The baseline survey questionnaire collected information on demographic characteristics, birth histories, previous use of contraception, perception of service quality at clinic appointment, motivation to avoid pregnancies, and the family planning decision-making environment. The follow-up questionnaire collected information on the use of contraception during each month since the baseline interview (using a contraceptive calendar), experience of and reactions to side effects during the follow-up period, and updates on demographics, fertility motivations, and the decision-making environment.
Some women contributed more than 12 months of contraceptive behavior in the follow-up period, based on the timing of their interviews. For this analysis, we consider all discontinuations that occurred in the first 12 months of the study only. There were 16 women who discontinued use of a method in month 12; for all 16 women, we have information on whether they switched methods or experienced an episode of nonuse. The analysis sample includes only women who experienced any discontinuation in the follow-up period (n=273).

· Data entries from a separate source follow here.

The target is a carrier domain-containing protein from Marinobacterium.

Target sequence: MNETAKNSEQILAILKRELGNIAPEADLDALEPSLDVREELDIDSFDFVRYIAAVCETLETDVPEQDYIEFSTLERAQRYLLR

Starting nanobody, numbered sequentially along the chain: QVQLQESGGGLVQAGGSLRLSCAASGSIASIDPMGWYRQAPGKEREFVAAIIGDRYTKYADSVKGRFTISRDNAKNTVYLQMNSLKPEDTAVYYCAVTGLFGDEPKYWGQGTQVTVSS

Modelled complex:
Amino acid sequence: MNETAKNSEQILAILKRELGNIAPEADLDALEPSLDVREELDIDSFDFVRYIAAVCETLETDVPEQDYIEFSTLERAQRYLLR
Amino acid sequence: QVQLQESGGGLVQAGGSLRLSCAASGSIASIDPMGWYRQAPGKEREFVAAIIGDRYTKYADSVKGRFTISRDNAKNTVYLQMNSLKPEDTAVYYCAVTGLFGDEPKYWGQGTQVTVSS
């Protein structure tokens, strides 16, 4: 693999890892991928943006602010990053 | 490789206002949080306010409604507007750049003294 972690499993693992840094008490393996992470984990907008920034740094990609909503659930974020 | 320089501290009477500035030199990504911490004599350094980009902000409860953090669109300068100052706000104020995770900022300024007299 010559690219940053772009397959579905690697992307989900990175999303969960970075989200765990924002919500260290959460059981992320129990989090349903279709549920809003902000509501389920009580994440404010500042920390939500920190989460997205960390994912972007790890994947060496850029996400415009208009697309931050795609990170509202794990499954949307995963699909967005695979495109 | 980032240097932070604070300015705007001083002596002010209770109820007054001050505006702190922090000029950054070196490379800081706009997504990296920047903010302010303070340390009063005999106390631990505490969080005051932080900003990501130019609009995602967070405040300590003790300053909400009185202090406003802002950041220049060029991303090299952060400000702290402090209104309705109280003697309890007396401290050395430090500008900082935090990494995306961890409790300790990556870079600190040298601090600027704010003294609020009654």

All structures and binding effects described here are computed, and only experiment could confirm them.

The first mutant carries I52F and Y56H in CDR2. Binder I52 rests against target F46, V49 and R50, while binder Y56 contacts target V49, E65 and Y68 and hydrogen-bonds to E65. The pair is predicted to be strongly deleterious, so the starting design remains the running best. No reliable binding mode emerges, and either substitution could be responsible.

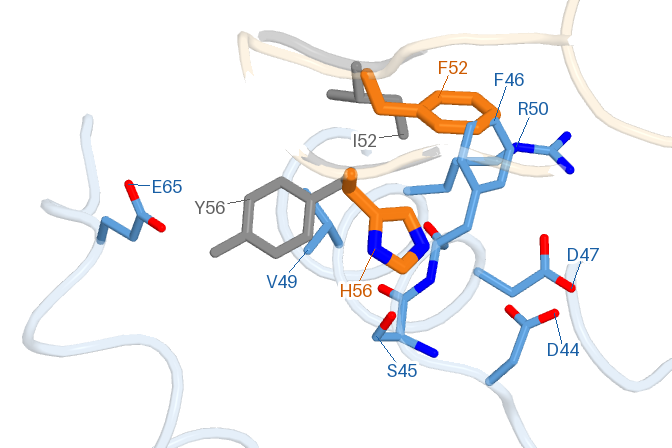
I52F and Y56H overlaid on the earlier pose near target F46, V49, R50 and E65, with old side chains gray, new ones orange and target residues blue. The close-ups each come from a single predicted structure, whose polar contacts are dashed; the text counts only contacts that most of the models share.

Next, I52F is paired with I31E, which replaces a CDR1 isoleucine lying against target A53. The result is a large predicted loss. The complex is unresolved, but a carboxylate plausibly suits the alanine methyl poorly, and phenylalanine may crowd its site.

Authorization for the study was obtained from the Institutional Review Board (IRB) of the University of North Carolina at Chapel Hill, the Honduran Secretary of Health, and ASHONPLAFA. Written consent was obtained from each participant at baseline and follow-up.
Variables
The data for the dependent variable on discontinuation behavior were extracted from the contraceptive calendar used to collect month-by-month information on contraceptive use during the study period. The dependent variable is constructed from the group of women who discontinued their baseline method during the first 12 months of the study period (n=273; 41% of the follow-up sample). Women are considered “switchers” if they began a method within a month of discontinuing the baseline method. Women are considered “discontinuers” if they did not use any other method during the follow-up period (including because of pregnancy) or reinitiated the use of the same or another method after experiencing at least one month of nonuse. The dependent variable is coded “1” for switching and “0” for discontinuation with an episode of nonuse.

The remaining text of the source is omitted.